TO DO:
The lines wanted are those in the data below that include "weaker".

GIVEN INFORMATION:
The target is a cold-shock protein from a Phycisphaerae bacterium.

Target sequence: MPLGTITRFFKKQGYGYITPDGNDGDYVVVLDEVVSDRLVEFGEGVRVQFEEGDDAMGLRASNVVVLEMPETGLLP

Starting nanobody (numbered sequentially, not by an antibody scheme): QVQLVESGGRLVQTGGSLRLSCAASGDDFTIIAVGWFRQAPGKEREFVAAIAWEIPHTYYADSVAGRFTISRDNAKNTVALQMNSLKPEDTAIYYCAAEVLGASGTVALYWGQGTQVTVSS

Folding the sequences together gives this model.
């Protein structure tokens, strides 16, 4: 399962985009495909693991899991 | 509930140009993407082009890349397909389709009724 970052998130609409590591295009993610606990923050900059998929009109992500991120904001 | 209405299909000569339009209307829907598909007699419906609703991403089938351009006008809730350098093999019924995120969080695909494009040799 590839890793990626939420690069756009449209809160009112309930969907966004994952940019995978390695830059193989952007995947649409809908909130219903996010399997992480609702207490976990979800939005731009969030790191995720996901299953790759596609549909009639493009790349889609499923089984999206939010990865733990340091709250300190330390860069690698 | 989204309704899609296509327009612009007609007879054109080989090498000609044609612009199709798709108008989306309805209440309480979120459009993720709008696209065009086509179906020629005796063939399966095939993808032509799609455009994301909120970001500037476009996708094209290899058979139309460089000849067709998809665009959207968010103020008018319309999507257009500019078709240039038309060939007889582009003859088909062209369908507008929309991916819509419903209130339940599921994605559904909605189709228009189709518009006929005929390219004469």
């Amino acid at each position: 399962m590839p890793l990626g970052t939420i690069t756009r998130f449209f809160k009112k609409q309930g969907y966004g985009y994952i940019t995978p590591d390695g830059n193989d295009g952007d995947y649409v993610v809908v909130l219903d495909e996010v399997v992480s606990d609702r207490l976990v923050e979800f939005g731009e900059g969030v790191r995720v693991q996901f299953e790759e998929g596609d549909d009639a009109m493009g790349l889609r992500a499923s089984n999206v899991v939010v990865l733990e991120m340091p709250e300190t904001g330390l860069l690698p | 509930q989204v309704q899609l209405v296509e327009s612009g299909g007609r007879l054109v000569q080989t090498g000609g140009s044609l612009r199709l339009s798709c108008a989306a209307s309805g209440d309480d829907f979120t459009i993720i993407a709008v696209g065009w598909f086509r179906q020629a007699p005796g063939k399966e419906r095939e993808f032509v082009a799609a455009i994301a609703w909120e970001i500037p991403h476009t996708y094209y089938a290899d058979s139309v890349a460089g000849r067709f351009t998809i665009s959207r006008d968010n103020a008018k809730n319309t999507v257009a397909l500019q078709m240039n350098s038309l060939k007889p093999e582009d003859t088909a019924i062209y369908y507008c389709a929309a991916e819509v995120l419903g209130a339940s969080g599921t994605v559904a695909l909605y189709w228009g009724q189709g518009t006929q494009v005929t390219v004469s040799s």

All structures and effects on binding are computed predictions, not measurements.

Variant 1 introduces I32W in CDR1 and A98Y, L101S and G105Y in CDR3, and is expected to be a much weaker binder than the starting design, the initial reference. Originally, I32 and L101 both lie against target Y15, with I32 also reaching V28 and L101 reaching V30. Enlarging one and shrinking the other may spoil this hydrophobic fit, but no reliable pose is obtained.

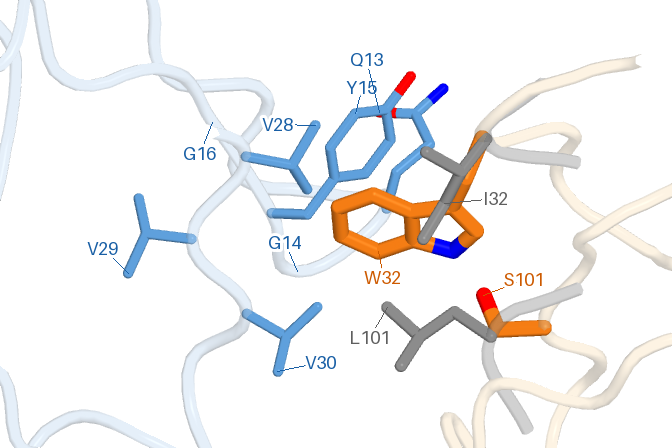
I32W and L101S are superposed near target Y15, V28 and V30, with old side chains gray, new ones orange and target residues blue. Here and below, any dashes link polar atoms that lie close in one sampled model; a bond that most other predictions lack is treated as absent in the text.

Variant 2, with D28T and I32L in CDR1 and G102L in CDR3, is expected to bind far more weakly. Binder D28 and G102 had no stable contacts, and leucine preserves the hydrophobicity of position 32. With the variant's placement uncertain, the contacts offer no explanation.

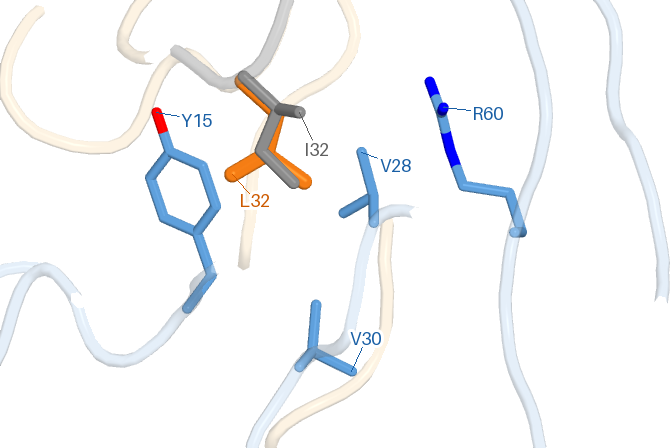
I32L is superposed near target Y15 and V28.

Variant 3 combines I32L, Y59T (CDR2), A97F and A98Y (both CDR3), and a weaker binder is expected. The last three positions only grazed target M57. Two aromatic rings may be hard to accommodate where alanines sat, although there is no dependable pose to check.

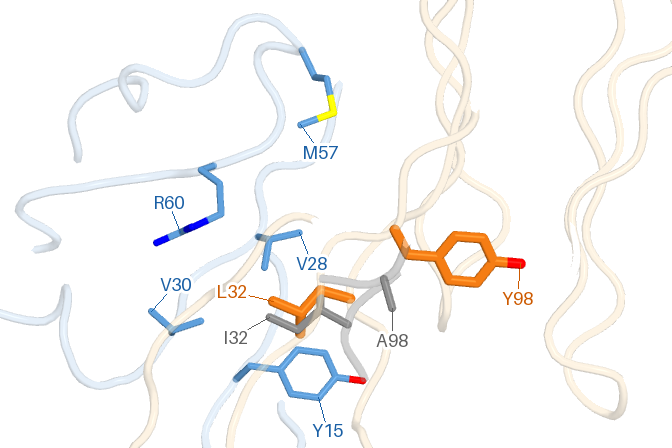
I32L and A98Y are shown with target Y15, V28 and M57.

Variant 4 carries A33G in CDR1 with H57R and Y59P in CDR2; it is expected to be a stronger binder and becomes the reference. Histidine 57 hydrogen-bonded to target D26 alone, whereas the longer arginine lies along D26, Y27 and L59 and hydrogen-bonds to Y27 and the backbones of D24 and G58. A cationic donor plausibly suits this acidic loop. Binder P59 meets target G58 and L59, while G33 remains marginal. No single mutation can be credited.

RESPONSE TO THIS EXERCISE:
Variant 1 introduces I32W in CDR1 and A98Y, L101S and G105Y in CDR3, and is expected to be a much weaker binder than the starting design, the initial reference. Originally, I32 and L101 both lie against target Y15, with I32 also reaching V28 and L101 reaching V30. Enlarging one and shrinking the other may spoil this hydrophobic fit, but no reliable pose is obtained.
Variant 3 combines I32L, Y59T (CDR2), A97F and A98Y (both CDR3), and a weaker binder is expected. The last three positions only grazed target M57. Two aromatic rings may be hard to accommodate where alanines sat, although there is no dependable pose to check.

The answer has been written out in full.